La crise de 1929 a donc directement contribué à la fragilisation des démocraties et à la montée des idéologies totalitaires, jetant les bases des conflits futurs.
Chapitre 5
Les leçons et l'héritage de la crise de 1929
La remise en cause du libéralisme économique
La gravité et la durée de la Grande Dépression ont profondément discrédité les théories économiques classiques qui prônaient la non-intervention de l'État et la régulation automatique des marchés.
- Théories keynésiennes : L'économiste britannique John Maynard Keynes développe une nouvelle théorie, le keynésianisme, qui soutient que l'État doit intervenir activement dans l'économie pour stabiliser la demande, notamment en période de récession, par des politiques budgétaires et monétaires.
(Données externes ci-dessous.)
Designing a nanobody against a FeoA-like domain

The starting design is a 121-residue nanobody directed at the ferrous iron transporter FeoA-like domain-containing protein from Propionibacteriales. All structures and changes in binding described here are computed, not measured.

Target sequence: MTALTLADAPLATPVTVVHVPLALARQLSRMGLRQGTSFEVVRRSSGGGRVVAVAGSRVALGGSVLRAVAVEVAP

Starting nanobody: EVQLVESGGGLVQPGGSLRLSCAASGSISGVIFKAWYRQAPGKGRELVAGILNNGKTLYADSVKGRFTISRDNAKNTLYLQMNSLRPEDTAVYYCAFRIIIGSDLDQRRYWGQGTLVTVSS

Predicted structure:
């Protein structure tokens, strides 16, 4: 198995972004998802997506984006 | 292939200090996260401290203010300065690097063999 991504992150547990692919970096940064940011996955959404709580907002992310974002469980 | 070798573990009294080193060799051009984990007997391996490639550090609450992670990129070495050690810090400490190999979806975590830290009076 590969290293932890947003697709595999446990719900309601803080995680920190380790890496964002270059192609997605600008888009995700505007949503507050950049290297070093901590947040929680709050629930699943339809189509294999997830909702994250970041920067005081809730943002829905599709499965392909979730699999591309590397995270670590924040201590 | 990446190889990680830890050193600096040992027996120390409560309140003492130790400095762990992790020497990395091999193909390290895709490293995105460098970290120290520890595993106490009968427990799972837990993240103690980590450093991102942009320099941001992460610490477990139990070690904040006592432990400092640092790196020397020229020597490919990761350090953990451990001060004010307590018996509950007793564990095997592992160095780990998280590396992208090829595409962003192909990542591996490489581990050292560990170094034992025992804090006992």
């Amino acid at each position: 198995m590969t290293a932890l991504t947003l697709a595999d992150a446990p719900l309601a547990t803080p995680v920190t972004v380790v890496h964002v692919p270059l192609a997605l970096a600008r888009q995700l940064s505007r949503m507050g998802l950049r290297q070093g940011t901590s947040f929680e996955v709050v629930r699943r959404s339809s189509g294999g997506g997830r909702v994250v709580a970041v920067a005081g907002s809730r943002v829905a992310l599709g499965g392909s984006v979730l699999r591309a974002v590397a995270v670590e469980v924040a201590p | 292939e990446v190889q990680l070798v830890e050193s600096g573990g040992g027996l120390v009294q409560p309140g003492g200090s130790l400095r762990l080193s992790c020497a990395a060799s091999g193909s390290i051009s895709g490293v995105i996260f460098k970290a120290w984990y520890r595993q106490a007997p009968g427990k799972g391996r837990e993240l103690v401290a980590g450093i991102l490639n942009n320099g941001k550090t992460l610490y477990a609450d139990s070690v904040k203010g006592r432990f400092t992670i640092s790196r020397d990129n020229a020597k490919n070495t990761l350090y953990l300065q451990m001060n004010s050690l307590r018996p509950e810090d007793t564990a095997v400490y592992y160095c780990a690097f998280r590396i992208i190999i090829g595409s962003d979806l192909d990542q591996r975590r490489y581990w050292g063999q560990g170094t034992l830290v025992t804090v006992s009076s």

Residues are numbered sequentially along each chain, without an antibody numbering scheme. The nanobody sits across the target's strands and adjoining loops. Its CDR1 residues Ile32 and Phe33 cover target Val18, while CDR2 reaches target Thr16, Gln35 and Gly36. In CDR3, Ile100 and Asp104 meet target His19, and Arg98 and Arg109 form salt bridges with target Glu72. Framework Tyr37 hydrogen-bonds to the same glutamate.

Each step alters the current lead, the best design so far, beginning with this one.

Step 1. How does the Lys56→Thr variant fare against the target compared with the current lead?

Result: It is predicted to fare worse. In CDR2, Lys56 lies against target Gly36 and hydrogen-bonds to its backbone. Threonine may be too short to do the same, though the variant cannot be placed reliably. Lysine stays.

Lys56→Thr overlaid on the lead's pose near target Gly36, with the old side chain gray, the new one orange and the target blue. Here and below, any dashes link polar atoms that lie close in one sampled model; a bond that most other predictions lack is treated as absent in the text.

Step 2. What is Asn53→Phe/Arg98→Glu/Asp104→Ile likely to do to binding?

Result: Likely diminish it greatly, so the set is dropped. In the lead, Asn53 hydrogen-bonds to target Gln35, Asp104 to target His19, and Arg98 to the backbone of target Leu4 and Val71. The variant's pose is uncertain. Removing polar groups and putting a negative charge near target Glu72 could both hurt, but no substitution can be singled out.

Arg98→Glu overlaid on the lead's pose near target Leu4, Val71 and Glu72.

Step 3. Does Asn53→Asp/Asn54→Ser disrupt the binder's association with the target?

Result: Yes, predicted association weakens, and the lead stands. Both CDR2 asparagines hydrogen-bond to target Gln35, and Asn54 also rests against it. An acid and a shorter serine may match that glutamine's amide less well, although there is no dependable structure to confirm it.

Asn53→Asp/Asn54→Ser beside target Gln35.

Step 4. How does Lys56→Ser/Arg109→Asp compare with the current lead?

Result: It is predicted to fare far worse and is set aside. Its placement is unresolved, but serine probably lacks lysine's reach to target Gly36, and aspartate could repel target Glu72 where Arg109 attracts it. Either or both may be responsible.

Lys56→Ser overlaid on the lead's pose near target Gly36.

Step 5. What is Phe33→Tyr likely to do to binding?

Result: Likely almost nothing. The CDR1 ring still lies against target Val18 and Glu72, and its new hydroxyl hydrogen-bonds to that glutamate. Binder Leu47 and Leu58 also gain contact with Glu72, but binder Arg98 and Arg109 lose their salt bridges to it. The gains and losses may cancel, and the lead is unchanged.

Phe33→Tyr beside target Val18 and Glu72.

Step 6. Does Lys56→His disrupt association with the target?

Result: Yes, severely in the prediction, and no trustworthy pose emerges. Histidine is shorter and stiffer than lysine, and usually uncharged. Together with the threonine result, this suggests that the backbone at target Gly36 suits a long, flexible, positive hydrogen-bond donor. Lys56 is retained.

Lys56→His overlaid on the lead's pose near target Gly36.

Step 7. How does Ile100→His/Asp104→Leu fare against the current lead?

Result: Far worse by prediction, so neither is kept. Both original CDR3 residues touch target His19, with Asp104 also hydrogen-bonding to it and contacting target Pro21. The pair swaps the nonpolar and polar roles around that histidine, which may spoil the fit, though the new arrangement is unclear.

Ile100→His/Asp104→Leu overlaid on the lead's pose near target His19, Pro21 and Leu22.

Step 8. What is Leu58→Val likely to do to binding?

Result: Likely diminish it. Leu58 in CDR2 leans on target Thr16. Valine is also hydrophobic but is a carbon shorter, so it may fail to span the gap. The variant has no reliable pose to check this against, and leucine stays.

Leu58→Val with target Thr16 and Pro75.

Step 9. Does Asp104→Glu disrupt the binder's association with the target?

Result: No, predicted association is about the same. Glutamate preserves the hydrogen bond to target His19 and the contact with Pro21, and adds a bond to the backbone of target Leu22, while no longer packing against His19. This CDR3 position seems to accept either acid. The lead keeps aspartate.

Il préconise des dépenses publiques pour relancer l'activité et l'emploi.
- Rôle de l'État : La crise a démontré la nécessité d'un rôle de l'État plus important dans la régulation de l'économie, la protection sociale et la lutte contre les crises. L'État n'est plus seulement gendarme, il devient un acteur économique et social.
- Régulation économique : La nécessité de réguler les marchés financiers, de superviser les banques et de mettre en place des mécanismes de protection sociale est largement admise pour éviter de nouvelles catastrophes.
Les prémices de la Seconde Guerre mondiale
La crise de 1929 est considérée comme un facteur majeur ayant contribué à l'éclatement de la Seconde Guerre mondiale.
- Montée des tensions internationales : Le repli protectionniste, les guerres commerciales et la compétition économique ont exacerbé les rivalités entre nations.
- Politiques agressives : Les régimes totalitaires (Allemagne, Italie, Japon) ont utilisé la crise pour justifier des politiques expansionnistes et agressives, cherchant à résoudre leurs problèmes économiques par la conquête de territoires et de ressources.
- Fragilisation des démocraties : La crise a affaibli les démocraties occidentales, rendant plus difficile une réponse unie et ferme face aux menaces totalitaires.
La construction de nouveaux systèmes économiques après-guerre
Tirant les leçons de la crise de 1929 et de la Seconde Guerre mondiale, la communauté internationale met en place de nouvelles institutions et principes pour garantir la stabilité économique et la paix.
- Accords de Bretton Woods (1944) : Ces accords fondent un nouvel ordre économique mondial basé sur la coopération internationale. Ils créent le Fonds Monétaire International (FMI) pour stabiliser les monnaies et la Banque Mondiale (BIRD) pour financer le développement. Ils établissent un système de taux de change fixe adossé au dollar américain, lui-même convertible en or.
- État-providence : Dans de nombreux pays, notamment en Europe, se développe l'idée d'un État-providence qui garantit une protection sociale étendue (sécurité sociale, assurance chômage, retraites) et intervient pour assurer le plein emploi et la croissance.
- Coopération internationale : La nécessité d'une coopération internationale pour gérer les problèmes économiques mondiaux est reconnue. Cela conduit à la création d'organisations internationales et à la promotion du libre-échange encadré.
En somme, la crise de 1929 a été un choc systémique qui a non seulement transformé l'économie mondiale et les sociétés, mais a également redéfini le rôle de l'État et les principes de la gouvernance économique internationale pour plusieurs décennies.